■ Supplied information:
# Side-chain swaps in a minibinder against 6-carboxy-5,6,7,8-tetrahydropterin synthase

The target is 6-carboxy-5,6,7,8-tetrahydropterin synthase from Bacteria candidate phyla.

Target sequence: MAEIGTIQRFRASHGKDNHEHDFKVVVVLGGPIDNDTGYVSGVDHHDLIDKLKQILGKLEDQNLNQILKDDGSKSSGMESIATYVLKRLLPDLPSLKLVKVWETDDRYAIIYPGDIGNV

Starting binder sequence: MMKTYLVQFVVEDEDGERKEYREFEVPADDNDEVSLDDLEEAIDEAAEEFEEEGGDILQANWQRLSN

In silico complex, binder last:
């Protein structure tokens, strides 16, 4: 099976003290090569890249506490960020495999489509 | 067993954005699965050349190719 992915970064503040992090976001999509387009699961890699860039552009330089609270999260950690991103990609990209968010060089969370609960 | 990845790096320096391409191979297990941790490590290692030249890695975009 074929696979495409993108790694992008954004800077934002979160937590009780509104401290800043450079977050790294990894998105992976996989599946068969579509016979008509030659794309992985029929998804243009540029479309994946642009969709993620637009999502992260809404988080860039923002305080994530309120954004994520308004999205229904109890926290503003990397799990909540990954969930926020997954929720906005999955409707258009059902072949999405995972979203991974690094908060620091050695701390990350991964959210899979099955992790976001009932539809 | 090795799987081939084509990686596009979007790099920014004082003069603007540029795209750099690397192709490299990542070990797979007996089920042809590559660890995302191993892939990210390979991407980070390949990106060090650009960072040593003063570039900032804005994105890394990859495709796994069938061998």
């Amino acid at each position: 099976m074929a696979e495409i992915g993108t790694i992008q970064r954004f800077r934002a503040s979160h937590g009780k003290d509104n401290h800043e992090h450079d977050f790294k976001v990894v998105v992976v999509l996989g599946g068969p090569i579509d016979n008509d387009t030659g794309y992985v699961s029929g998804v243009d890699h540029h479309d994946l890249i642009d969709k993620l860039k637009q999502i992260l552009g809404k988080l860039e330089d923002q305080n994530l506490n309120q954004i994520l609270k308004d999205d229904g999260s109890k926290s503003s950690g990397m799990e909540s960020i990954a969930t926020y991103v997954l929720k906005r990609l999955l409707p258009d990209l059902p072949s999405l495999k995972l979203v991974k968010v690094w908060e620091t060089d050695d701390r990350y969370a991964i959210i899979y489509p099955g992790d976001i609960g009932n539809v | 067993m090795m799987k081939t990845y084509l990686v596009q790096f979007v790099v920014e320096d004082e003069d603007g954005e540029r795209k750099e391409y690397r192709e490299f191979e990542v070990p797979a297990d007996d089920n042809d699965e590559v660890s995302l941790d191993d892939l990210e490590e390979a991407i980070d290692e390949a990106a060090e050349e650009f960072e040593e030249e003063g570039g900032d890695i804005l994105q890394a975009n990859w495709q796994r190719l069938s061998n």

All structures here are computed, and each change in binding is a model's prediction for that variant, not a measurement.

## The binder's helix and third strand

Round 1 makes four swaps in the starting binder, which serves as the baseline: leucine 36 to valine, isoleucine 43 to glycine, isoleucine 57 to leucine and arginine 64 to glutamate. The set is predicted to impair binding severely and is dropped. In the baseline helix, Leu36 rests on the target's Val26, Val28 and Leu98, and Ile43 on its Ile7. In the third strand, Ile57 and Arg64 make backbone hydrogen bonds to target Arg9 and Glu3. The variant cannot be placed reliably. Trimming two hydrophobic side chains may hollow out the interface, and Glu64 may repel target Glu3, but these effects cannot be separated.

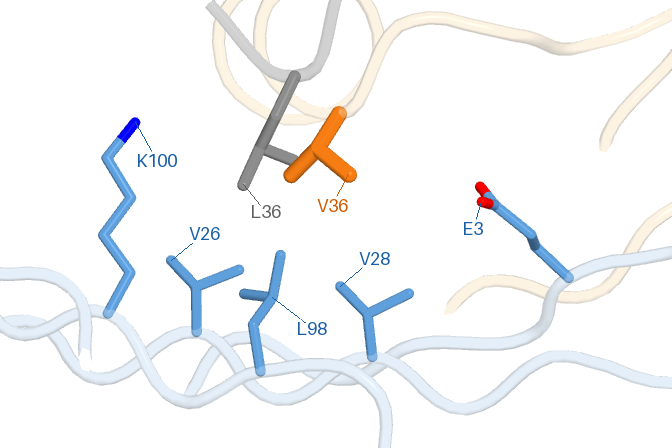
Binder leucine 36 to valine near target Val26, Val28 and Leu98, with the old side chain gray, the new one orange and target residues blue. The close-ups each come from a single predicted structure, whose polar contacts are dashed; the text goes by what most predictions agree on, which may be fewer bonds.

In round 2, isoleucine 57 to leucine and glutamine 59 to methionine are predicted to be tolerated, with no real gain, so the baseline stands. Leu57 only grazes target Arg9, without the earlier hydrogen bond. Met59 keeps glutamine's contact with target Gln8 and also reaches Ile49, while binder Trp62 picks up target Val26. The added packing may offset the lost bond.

--

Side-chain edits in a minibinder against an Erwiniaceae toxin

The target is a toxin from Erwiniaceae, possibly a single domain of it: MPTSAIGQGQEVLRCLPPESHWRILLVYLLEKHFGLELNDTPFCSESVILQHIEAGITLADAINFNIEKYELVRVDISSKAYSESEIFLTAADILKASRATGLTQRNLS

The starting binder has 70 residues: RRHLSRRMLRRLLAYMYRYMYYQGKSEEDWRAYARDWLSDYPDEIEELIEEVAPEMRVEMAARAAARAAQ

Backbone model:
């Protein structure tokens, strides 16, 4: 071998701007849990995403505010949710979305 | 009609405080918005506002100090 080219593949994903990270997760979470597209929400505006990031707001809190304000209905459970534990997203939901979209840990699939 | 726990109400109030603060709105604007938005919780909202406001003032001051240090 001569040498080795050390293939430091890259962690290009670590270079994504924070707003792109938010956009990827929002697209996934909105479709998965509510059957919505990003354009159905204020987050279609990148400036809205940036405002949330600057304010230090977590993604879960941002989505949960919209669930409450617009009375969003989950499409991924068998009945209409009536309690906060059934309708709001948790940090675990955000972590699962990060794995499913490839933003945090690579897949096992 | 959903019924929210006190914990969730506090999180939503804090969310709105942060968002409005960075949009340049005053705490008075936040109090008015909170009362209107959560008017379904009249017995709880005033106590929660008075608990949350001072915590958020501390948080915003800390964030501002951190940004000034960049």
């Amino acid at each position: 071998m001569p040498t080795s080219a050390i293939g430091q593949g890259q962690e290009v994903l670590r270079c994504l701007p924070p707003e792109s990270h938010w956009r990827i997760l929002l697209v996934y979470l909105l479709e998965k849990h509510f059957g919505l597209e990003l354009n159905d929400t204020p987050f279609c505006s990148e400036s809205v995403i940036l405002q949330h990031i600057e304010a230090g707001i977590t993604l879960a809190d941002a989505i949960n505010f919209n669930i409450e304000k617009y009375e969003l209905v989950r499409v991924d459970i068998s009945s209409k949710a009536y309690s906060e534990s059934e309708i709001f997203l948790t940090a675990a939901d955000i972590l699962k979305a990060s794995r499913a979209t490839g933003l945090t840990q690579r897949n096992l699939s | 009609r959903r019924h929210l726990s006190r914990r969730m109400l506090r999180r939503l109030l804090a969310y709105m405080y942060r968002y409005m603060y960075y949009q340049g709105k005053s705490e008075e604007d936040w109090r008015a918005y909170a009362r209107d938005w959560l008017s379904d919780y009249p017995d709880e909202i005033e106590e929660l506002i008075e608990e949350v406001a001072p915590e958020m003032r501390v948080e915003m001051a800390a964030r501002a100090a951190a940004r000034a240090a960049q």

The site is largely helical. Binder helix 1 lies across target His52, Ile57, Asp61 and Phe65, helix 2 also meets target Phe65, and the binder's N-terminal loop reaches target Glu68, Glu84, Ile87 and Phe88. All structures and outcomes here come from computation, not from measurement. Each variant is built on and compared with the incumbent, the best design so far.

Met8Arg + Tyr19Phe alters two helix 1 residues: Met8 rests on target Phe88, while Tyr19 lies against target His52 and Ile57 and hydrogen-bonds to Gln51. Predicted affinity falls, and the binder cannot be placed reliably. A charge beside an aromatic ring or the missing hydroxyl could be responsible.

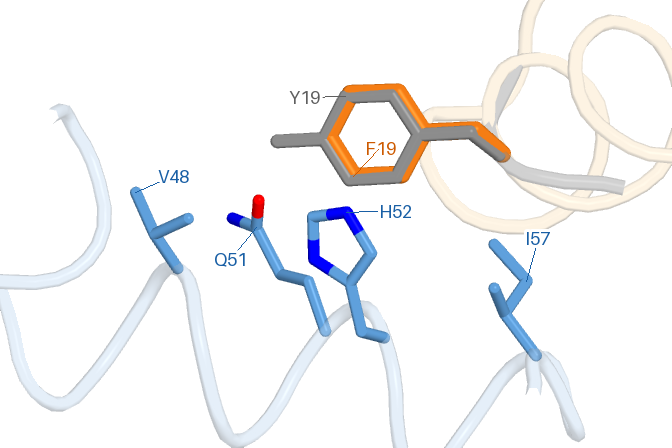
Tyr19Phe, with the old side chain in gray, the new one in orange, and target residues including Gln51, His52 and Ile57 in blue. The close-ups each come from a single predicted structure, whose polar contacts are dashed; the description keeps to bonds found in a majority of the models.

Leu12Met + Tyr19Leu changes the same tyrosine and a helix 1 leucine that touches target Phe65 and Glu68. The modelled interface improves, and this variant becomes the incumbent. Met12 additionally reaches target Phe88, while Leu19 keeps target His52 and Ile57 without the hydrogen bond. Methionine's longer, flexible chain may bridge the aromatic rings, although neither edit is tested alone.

---

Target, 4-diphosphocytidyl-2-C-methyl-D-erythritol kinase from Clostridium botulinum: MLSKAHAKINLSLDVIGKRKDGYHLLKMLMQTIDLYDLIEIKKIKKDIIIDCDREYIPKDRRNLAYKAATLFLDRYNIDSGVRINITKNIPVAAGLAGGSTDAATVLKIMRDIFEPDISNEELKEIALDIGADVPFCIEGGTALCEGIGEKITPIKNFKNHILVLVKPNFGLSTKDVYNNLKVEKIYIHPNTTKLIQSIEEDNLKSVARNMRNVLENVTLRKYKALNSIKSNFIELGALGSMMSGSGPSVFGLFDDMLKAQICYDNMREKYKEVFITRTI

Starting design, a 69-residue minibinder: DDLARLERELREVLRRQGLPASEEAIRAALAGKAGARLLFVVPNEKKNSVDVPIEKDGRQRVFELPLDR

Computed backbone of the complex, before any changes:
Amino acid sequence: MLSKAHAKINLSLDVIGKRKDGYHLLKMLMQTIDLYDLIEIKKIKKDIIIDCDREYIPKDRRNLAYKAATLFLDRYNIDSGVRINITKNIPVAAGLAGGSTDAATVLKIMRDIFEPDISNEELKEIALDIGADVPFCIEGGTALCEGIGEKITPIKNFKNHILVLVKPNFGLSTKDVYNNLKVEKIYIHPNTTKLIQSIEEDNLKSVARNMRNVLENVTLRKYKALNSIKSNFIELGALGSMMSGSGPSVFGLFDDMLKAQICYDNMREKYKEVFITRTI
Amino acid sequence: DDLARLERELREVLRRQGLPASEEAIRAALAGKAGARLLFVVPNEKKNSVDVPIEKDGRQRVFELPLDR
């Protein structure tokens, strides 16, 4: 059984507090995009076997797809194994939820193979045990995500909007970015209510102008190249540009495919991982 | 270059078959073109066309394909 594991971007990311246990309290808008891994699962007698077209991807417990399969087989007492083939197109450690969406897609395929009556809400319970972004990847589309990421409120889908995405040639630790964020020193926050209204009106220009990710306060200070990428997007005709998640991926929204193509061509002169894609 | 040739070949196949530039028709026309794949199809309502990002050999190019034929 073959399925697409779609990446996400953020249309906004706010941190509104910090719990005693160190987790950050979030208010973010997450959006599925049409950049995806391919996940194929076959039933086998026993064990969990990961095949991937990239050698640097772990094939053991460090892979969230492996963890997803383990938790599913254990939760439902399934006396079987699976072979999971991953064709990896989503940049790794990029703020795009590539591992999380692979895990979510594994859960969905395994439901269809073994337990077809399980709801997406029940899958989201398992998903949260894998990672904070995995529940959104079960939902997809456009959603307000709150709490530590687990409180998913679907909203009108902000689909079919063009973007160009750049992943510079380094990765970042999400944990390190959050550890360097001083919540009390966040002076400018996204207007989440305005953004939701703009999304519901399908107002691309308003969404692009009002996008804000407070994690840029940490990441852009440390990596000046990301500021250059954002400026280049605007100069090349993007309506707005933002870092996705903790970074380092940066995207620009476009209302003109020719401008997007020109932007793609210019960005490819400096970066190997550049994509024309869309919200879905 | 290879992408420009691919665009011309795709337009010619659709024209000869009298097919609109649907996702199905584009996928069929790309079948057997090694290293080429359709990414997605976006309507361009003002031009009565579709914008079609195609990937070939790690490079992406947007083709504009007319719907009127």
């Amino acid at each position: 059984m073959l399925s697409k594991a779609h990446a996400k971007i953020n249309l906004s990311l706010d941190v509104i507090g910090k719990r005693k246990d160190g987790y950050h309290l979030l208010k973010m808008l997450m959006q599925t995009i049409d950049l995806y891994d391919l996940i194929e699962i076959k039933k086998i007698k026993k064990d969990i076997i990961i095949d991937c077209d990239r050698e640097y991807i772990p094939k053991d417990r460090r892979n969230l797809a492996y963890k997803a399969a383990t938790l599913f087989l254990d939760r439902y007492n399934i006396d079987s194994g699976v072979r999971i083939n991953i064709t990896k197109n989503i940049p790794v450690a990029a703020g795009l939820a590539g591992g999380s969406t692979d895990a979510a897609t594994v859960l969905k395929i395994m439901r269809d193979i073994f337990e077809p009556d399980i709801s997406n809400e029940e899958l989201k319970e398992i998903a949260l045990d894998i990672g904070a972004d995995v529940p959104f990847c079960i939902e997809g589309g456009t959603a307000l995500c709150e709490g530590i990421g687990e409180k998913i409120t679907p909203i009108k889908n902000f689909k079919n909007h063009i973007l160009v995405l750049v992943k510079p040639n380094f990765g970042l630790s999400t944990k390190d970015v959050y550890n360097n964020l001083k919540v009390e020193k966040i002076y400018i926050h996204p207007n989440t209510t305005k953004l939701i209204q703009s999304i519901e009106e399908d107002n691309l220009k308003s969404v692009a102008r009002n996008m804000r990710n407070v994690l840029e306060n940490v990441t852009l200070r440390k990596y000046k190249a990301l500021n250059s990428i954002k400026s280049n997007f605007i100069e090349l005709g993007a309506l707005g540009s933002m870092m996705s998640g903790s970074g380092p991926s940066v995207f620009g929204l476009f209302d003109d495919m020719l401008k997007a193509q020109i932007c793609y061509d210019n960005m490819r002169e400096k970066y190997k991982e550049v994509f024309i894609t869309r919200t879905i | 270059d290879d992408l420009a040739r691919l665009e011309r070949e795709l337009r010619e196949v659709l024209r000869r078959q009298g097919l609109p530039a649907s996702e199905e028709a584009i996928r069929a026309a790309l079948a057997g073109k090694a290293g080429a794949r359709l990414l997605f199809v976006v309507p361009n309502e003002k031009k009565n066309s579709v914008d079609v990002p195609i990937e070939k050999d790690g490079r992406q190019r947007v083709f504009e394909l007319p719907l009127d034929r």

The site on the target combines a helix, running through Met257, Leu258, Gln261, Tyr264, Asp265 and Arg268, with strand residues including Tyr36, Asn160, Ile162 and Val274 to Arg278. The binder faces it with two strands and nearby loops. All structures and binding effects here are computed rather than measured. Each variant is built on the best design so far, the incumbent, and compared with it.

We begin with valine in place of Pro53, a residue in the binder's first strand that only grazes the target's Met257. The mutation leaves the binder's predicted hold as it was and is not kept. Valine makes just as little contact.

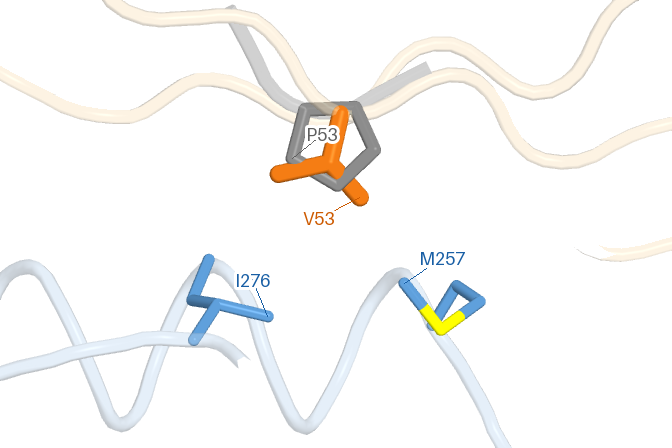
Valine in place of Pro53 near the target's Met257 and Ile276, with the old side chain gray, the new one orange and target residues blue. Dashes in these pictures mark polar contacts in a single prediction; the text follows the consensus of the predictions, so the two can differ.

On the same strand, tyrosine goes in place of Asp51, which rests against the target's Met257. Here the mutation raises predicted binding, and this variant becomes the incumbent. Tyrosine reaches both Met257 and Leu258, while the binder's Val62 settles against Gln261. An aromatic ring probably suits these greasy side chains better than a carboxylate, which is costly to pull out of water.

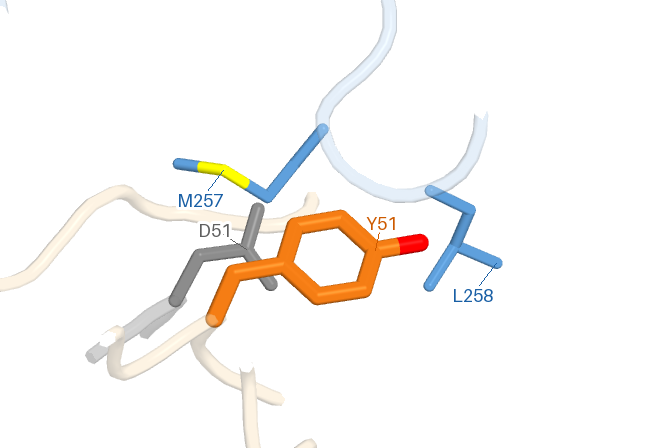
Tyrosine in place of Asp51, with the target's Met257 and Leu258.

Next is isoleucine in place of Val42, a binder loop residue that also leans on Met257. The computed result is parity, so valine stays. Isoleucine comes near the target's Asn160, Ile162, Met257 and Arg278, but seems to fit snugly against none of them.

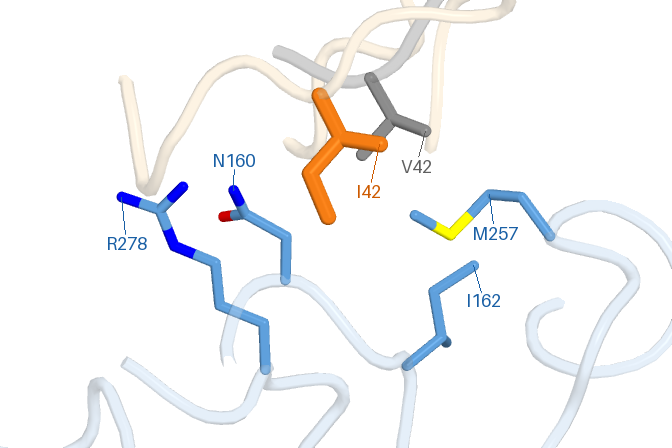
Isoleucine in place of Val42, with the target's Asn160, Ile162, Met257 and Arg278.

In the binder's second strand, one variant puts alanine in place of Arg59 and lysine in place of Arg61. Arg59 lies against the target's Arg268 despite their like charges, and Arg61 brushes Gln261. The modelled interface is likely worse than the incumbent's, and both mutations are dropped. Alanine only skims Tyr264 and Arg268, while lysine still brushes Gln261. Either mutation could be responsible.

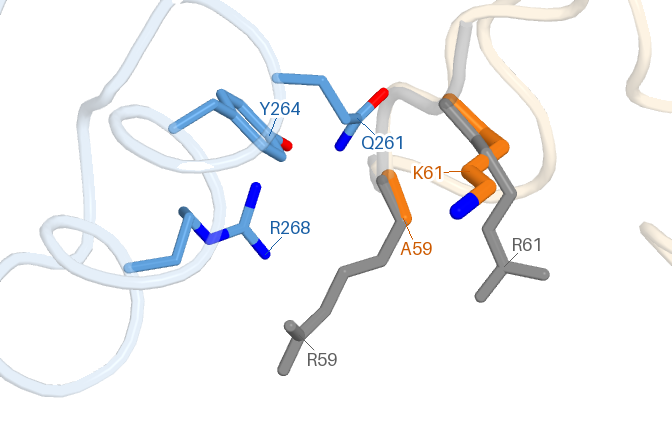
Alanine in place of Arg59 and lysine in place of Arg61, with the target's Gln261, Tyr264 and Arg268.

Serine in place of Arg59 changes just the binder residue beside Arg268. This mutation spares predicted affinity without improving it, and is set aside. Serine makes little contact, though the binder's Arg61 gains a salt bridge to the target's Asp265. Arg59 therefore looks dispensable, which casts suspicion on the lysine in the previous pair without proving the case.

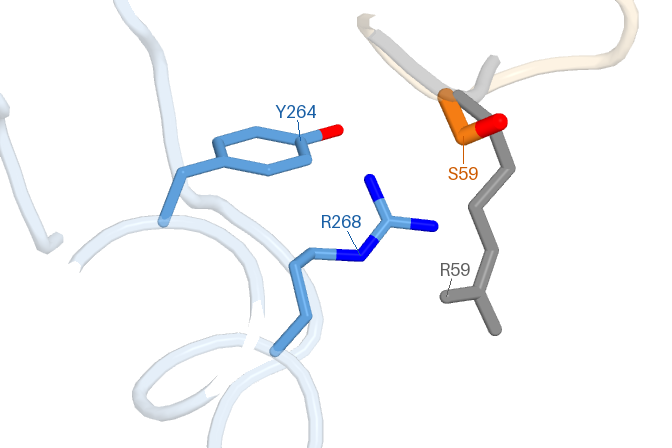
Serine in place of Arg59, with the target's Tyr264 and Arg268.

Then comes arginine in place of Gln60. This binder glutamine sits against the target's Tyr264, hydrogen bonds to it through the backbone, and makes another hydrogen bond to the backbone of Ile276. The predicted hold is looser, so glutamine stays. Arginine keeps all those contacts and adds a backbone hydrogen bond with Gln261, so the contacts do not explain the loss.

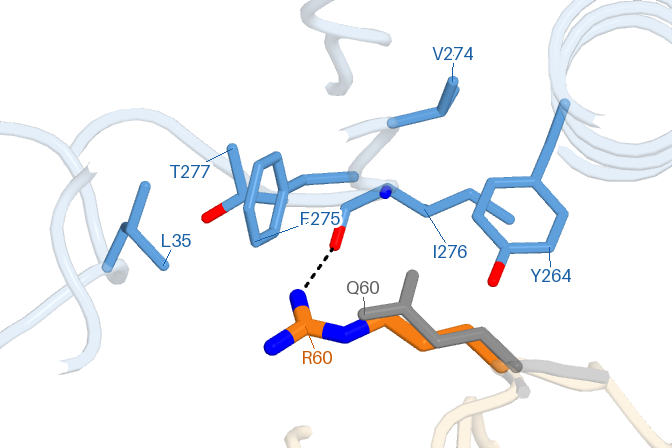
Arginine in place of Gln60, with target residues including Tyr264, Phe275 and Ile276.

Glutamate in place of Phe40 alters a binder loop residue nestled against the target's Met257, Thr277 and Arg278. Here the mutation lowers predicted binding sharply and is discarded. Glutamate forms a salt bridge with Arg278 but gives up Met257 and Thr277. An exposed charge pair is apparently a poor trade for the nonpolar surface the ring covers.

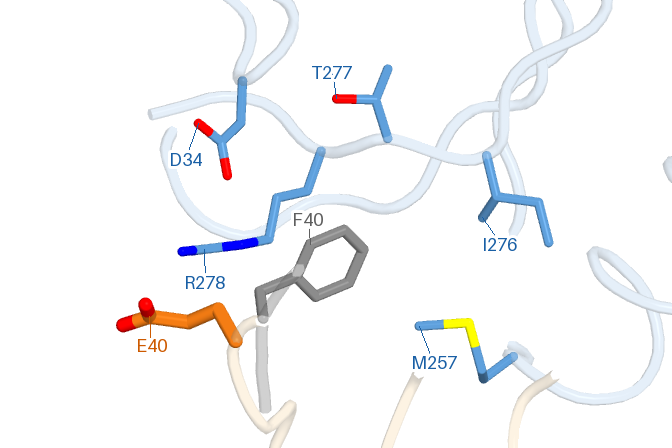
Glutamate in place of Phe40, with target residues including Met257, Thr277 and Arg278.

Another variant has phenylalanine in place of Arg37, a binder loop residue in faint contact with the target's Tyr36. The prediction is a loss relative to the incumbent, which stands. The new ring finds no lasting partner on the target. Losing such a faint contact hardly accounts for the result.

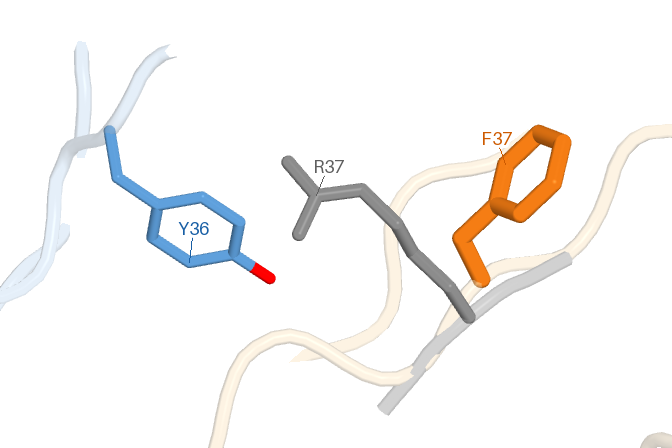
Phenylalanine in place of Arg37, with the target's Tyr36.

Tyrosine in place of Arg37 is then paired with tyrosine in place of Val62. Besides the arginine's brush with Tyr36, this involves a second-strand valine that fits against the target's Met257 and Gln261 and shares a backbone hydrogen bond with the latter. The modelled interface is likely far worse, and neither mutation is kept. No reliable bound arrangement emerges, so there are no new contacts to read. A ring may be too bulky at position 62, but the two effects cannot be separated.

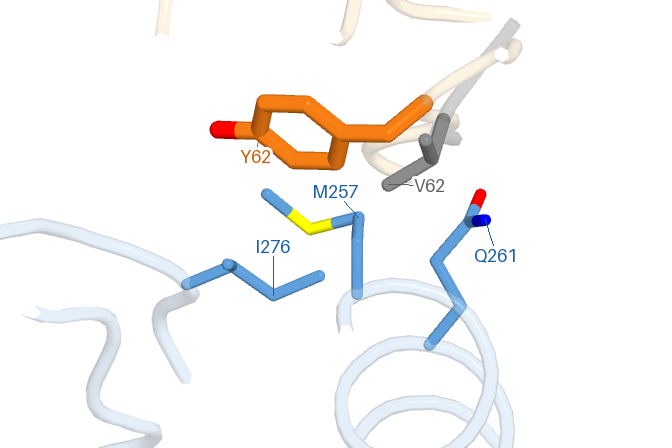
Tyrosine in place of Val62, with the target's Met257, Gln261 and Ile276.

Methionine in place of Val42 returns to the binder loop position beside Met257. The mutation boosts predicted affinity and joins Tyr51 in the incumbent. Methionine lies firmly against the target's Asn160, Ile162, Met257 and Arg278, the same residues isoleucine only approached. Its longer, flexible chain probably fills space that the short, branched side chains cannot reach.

■ Exercise goal: Word for word, restate the lines above from the one with "Then comes arginine" through the one with "Tyrosine in place of Val62, with", keeping both ends and dropping the pictures.

■ Response box:
Then comes arginine in place of Gln60. This binder glutamine sits against the target's Tyr264, hydrogen bonds to it through the backbone, and makes another hydrogen bond to the backbone of Ile276. The predicted hold is looser, so glutamine stays. Arginine keeps all those contacts and adds a backbone hydrogen bond with Gln261, so the contacts do not explain the loss.

Arginine in place of Gln60, with target residues including Tyr264, Phe275 and Ile276.

Glutamate in place of Phe40 alters a binder loop residue nestled against the target's Met257, Thr277 and Arg278. Here the mutation lowers predicted binding sharply and is discarded. Glutamate forms a salt bridge with Arg278 but gives up Met257 and Thr277. An exposed charge pair is apparently a poor trade for the nonpolar surface the ring covers.

Glutamate in place of Phe40, with target residues including Met257, Thr277 and Arg278.

Another variant has phenylalanine in place of Arg37, a binder loop residue in faint contact with the target's Tyr36. The prediction is a loss relative to the incumbent, which stands. The new ring finds no lasting partner on the target. Losing such a faint contact hardly accounts for the result.

Phenylalanine in place of Arg37, with the target's Tyr36.

Tyrosine in place of Arg37 is then paired with tyrosine in place of Val62. Besides the arginine's brush with Tyr36, this involves a second-strand valine that fits against the target's Met257 and Gln261 and shares a backbone hydrogen bond with the latter. The modelled interface is likely far worse, and neither mutation is kept. No reliable bound arrangement emerges, so there are no new contacts to read. A ring may be too bulky at position 62, but the two effects cannot be separated.

Tyrosine in place of Val62, with the target's Met257, Gln261 and Ile276.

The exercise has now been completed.